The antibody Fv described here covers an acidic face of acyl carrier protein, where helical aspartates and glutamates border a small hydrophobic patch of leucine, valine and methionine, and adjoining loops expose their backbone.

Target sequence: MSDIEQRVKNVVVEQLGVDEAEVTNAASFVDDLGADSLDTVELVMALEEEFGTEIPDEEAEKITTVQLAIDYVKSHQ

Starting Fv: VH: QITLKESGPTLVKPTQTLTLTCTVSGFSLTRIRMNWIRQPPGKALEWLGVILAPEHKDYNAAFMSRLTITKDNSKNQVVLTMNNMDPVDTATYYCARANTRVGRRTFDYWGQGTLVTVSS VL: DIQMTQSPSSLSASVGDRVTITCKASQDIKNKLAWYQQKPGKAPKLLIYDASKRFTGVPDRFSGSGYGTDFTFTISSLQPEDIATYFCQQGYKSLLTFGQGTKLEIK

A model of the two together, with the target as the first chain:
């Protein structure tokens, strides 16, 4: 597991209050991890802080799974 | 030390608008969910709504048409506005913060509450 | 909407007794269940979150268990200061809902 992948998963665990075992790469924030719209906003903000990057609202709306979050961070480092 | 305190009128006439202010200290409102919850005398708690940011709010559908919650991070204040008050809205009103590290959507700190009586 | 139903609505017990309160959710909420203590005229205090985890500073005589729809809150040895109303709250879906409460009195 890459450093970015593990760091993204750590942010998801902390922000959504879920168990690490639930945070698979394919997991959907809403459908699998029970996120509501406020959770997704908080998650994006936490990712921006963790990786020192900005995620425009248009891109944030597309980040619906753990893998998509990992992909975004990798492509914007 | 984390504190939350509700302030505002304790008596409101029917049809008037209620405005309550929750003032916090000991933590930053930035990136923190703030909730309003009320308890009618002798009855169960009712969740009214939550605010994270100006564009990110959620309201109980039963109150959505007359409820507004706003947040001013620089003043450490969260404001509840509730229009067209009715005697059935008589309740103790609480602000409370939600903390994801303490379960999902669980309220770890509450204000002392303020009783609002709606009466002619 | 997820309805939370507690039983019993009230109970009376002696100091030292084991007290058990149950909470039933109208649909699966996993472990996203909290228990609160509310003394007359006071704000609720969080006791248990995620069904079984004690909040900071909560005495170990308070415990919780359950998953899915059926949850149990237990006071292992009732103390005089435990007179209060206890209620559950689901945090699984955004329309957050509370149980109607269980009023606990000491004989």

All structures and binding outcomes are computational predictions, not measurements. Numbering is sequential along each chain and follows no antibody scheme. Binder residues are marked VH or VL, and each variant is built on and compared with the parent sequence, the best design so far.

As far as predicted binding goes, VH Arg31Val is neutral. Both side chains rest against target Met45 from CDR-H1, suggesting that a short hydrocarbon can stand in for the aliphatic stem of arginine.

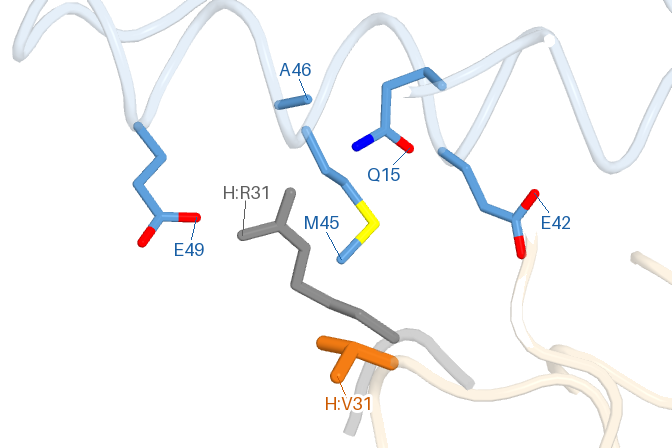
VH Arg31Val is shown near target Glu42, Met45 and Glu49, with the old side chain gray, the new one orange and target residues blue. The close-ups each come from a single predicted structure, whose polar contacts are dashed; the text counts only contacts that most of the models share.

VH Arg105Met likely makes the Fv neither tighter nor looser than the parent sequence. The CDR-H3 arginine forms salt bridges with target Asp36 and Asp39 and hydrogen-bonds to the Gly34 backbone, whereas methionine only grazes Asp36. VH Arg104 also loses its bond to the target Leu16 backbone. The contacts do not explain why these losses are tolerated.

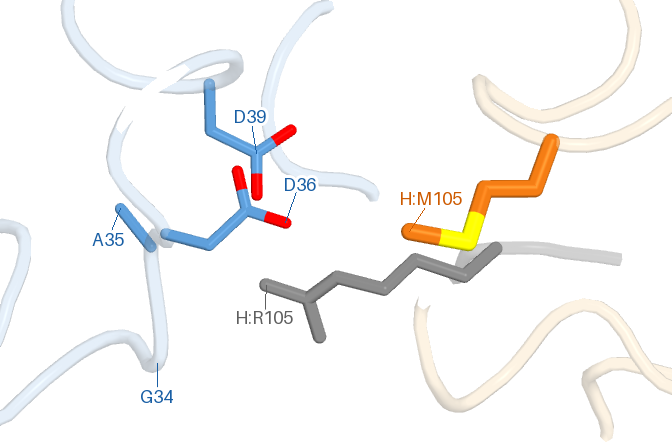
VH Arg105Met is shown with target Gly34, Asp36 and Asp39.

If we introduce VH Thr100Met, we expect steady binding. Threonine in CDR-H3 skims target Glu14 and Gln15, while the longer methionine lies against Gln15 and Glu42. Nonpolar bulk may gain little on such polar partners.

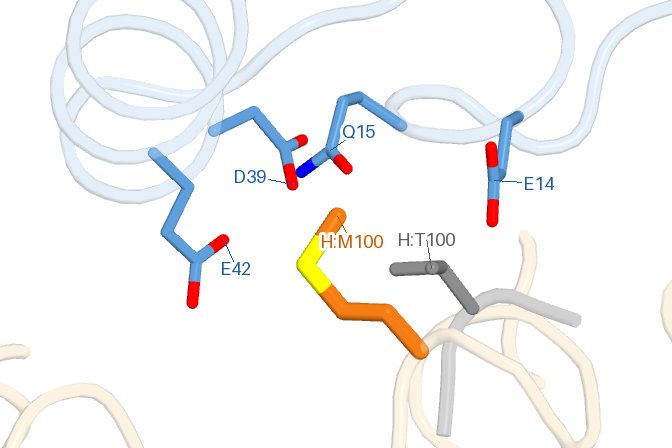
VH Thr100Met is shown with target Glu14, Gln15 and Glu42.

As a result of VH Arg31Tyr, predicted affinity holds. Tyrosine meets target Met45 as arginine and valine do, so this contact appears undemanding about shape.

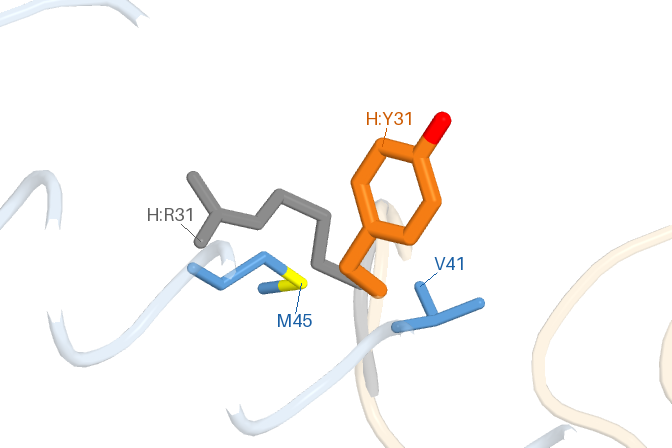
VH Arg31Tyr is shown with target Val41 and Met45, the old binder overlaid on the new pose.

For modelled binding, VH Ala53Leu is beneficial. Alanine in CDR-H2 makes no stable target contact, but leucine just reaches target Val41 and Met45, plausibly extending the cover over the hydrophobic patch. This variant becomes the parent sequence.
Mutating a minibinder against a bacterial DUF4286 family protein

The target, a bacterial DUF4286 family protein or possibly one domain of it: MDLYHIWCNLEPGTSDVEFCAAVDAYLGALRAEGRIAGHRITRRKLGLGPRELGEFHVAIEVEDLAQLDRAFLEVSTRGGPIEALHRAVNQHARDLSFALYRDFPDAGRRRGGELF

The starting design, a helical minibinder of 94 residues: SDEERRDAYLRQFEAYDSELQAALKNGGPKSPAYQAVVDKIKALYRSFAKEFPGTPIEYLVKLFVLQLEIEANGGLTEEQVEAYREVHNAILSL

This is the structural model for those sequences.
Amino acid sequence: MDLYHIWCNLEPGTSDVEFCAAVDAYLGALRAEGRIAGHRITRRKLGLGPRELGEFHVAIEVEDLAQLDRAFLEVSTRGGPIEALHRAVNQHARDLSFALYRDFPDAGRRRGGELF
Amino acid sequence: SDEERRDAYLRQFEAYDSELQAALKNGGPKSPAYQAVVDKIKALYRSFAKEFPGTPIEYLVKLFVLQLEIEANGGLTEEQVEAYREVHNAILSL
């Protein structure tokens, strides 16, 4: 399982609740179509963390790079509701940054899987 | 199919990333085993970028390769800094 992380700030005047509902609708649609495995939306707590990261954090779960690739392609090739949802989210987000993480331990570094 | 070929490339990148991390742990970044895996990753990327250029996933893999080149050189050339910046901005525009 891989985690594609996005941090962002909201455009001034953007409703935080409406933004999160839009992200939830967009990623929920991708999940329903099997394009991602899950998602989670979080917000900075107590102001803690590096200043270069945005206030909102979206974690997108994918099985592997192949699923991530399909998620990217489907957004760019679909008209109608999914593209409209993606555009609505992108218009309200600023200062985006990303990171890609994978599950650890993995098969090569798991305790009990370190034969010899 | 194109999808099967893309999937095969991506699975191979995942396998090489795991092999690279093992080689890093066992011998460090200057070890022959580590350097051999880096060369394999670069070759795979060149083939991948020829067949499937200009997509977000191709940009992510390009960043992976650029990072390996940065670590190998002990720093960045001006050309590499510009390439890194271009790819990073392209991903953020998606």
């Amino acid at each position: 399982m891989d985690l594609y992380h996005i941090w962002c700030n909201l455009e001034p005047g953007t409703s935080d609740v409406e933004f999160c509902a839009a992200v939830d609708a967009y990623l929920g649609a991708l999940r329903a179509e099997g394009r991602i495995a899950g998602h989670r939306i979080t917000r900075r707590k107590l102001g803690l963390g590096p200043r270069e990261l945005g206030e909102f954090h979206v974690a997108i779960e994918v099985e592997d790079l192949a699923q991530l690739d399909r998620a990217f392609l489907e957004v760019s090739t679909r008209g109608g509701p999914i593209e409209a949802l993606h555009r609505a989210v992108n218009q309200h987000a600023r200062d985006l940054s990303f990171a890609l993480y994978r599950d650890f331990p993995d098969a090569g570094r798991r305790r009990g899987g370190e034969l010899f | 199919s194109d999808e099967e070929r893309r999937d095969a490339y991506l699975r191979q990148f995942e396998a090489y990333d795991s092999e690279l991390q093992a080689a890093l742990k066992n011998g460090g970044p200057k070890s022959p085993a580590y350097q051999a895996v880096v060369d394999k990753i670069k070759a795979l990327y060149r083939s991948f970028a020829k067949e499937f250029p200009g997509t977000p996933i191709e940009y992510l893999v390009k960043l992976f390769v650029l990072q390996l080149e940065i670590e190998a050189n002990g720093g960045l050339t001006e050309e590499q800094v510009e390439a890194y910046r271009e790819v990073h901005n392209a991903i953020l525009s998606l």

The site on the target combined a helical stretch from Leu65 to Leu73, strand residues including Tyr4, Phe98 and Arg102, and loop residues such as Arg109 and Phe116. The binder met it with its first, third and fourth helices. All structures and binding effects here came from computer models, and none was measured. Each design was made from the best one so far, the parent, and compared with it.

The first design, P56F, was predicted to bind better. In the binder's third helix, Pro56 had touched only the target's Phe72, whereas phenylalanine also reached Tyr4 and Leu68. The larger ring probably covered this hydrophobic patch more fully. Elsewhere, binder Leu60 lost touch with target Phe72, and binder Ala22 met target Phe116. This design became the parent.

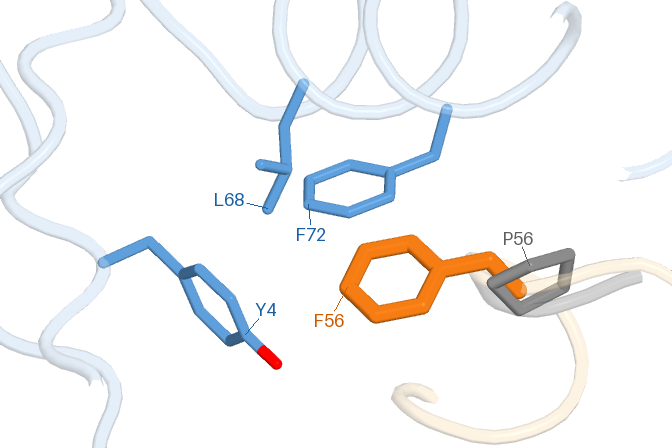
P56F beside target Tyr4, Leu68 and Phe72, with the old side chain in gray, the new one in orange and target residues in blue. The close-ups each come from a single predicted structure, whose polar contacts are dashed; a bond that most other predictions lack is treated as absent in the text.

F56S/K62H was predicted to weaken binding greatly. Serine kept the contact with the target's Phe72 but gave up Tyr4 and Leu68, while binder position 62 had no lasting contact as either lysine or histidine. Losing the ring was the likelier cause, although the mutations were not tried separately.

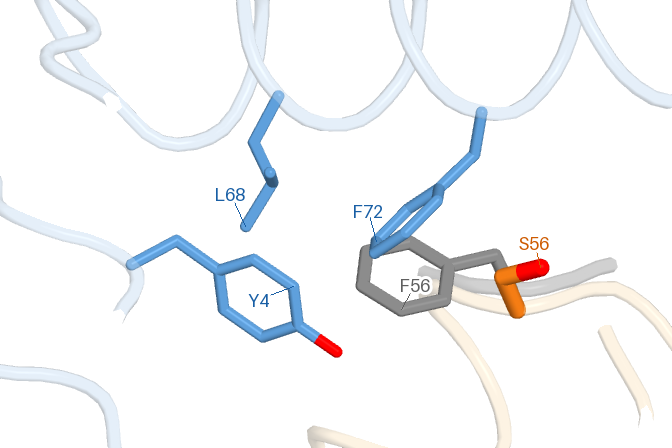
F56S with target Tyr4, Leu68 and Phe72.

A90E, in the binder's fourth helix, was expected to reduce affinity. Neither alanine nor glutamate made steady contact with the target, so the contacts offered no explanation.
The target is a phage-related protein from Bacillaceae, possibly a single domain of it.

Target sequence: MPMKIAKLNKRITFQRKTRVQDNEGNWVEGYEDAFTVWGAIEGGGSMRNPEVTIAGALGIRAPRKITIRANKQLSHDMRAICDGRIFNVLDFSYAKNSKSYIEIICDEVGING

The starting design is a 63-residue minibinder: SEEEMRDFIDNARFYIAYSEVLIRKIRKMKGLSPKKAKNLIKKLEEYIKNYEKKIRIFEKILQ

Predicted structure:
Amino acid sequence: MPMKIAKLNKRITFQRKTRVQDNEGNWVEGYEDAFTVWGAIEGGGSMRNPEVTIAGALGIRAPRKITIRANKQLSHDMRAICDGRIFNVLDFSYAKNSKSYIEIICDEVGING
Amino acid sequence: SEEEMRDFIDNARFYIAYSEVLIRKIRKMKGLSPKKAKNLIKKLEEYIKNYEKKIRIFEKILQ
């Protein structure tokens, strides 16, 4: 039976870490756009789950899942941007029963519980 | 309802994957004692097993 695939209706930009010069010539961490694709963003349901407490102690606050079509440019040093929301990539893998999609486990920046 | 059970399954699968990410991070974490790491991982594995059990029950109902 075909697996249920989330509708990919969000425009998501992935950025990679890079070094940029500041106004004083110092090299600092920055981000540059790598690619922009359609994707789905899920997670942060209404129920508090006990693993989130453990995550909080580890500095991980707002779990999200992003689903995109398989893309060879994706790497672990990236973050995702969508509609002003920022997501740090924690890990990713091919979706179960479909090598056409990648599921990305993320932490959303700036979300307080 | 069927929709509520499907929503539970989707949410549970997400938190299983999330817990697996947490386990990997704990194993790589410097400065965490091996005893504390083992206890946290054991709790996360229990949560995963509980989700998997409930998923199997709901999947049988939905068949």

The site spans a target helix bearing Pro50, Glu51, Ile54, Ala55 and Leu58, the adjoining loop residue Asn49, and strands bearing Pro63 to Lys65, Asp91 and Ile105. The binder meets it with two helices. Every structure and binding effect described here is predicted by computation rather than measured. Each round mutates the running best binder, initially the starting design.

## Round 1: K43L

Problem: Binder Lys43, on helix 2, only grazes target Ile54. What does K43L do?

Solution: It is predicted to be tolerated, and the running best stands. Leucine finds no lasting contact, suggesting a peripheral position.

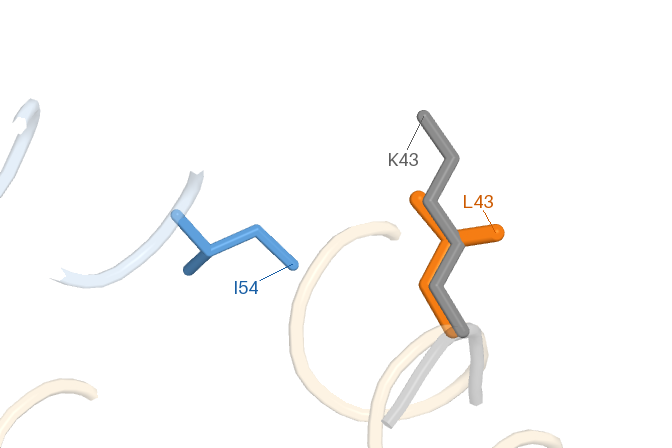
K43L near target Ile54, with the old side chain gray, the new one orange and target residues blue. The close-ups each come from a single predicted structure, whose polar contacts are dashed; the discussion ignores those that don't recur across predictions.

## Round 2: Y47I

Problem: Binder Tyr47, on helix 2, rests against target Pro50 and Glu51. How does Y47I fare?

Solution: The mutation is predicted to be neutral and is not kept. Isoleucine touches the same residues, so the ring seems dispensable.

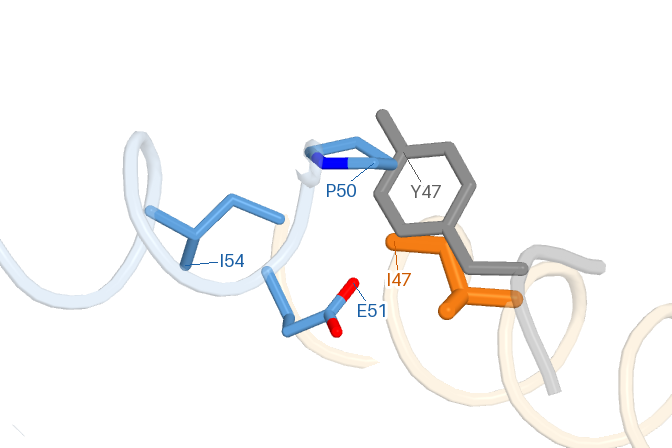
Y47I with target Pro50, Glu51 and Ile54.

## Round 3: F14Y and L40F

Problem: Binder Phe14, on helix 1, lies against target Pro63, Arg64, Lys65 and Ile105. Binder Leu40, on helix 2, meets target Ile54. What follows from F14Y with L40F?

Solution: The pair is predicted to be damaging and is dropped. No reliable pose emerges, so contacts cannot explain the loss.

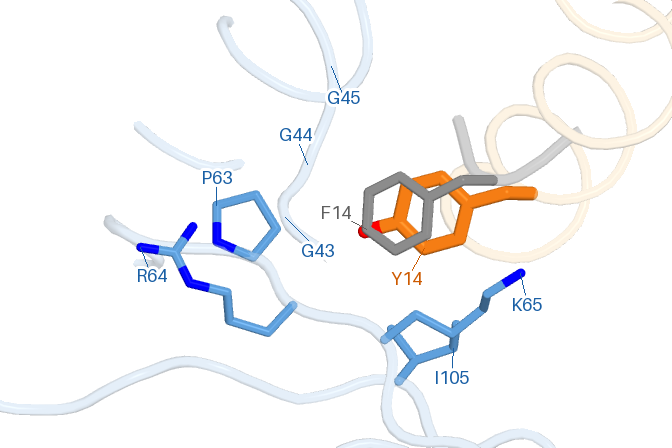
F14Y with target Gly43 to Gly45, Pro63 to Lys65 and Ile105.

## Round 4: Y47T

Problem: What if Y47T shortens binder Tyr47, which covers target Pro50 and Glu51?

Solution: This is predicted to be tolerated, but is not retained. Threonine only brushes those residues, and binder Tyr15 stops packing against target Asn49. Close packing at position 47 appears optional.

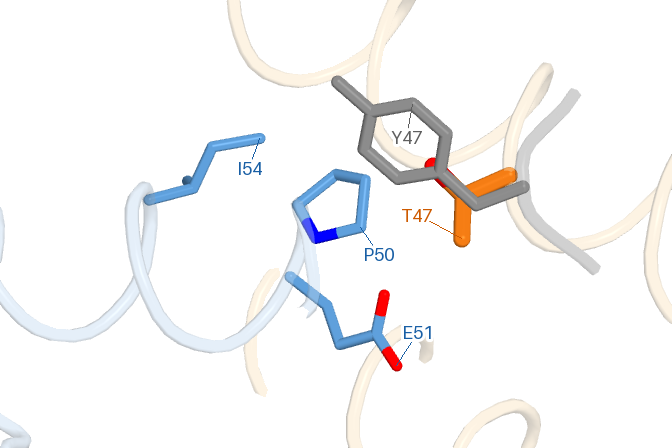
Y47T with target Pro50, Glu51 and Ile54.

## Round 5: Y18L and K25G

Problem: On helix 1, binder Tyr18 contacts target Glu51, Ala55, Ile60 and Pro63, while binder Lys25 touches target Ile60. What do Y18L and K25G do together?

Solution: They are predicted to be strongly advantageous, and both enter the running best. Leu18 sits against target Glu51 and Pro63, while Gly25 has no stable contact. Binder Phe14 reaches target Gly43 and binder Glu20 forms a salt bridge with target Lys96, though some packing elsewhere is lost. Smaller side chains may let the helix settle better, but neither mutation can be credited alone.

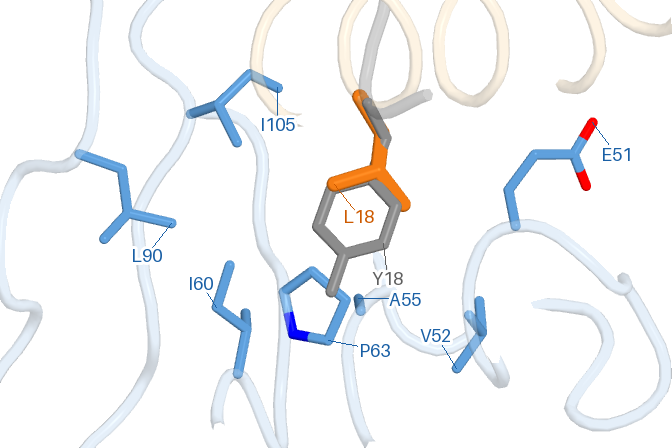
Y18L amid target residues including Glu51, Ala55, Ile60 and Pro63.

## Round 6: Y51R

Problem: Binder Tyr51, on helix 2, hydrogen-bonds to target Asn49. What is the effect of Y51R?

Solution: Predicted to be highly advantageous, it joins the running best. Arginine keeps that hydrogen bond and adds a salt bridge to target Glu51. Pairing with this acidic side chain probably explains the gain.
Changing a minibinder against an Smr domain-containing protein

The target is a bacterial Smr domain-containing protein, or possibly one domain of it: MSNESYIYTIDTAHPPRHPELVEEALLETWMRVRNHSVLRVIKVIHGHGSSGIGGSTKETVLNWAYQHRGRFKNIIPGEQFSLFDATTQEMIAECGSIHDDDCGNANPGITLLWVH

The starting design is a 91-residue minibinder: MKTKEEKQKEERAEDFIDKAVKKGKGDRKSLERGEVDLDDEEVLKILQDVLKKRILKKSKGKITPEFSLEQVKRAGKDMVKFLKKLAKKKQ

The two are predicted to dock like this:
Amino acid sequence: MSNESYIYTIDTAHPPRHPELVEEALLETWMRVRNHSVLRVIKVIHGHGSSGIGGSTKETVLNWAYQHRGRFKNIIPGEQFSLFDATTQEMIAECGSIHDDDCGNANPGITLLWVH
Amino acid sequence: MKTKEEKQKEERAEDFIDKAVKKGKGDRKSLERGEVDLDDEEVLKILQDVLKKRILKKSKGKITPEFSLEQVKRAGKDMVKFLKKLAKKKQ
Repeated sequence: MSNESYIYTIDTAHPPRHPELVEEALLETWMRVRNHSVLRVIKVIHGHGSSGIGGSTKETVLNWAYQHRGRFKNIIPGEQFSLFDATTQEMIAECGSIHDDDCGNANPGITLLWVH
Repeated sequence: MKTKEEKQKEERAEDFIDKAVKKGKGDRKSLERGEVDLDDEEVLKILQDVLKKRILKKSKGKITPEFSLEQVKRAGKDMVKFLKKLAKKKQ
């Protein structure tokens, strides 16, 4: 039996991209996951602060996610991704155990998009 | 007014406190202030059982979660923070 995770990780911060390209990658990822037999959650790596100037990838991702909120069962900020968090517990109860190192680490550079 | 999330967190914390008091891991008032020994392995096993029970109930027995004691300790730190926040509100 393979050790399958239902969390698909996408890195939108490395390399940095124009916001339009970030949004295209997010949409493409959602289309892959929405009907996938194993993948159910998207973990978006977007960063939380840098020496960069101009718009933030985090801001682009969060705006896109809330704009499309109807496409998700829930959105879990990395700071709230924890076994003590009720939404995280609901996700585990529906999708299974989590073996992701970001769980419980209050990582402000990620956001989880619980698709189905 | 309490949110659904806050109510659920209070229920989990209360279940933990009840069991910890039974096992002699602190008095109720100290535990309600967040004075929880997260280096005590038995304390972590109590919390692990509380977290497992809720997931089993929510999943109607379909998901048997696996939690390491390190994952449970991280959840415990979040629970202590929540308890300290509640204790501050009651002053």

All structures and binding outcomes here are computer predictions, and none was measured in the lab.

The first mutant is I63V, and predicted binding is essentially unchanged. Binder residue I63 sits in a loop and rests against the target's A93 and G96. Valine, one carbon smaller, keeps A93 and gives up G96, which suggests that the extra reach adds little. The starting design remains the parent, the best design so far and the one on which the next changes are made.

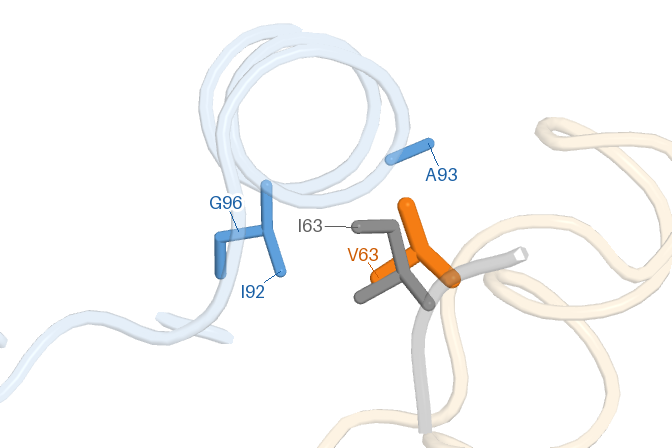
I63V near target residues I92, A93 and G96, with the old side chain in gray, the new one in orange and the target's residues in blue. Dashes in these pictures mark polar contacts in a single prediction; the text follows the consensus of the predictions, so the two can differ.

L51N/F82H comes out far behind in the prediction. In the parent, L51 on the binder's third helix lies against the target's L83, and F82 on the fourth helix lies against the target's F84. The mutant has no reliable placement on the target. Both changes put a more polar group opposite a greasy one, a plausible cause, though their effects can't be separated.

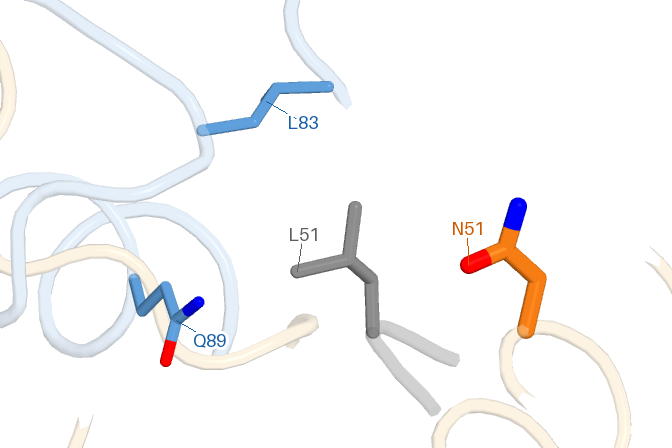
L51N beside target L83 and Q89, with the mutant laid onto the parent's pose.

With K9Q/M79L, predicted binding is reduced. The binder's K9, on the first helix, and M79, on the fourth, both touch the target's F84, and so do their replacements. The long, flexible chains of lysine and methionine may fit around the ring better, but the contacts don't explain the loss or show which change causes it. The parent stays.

++++

WHAT TO WORK ON ▸
Which lines above contain the word "covers"? List them.

SOLUTION ▸
The antibody Fv described here covers an acidic face of acyl carrier protein, where helical aspartates and glutamates border a small hydrophobic patch of leucine, valine and methionine, and adjoining loops expose their backbone.
Problem: What if Y47T shortens binder Tyr47, which covers target Pro50 and Glu51?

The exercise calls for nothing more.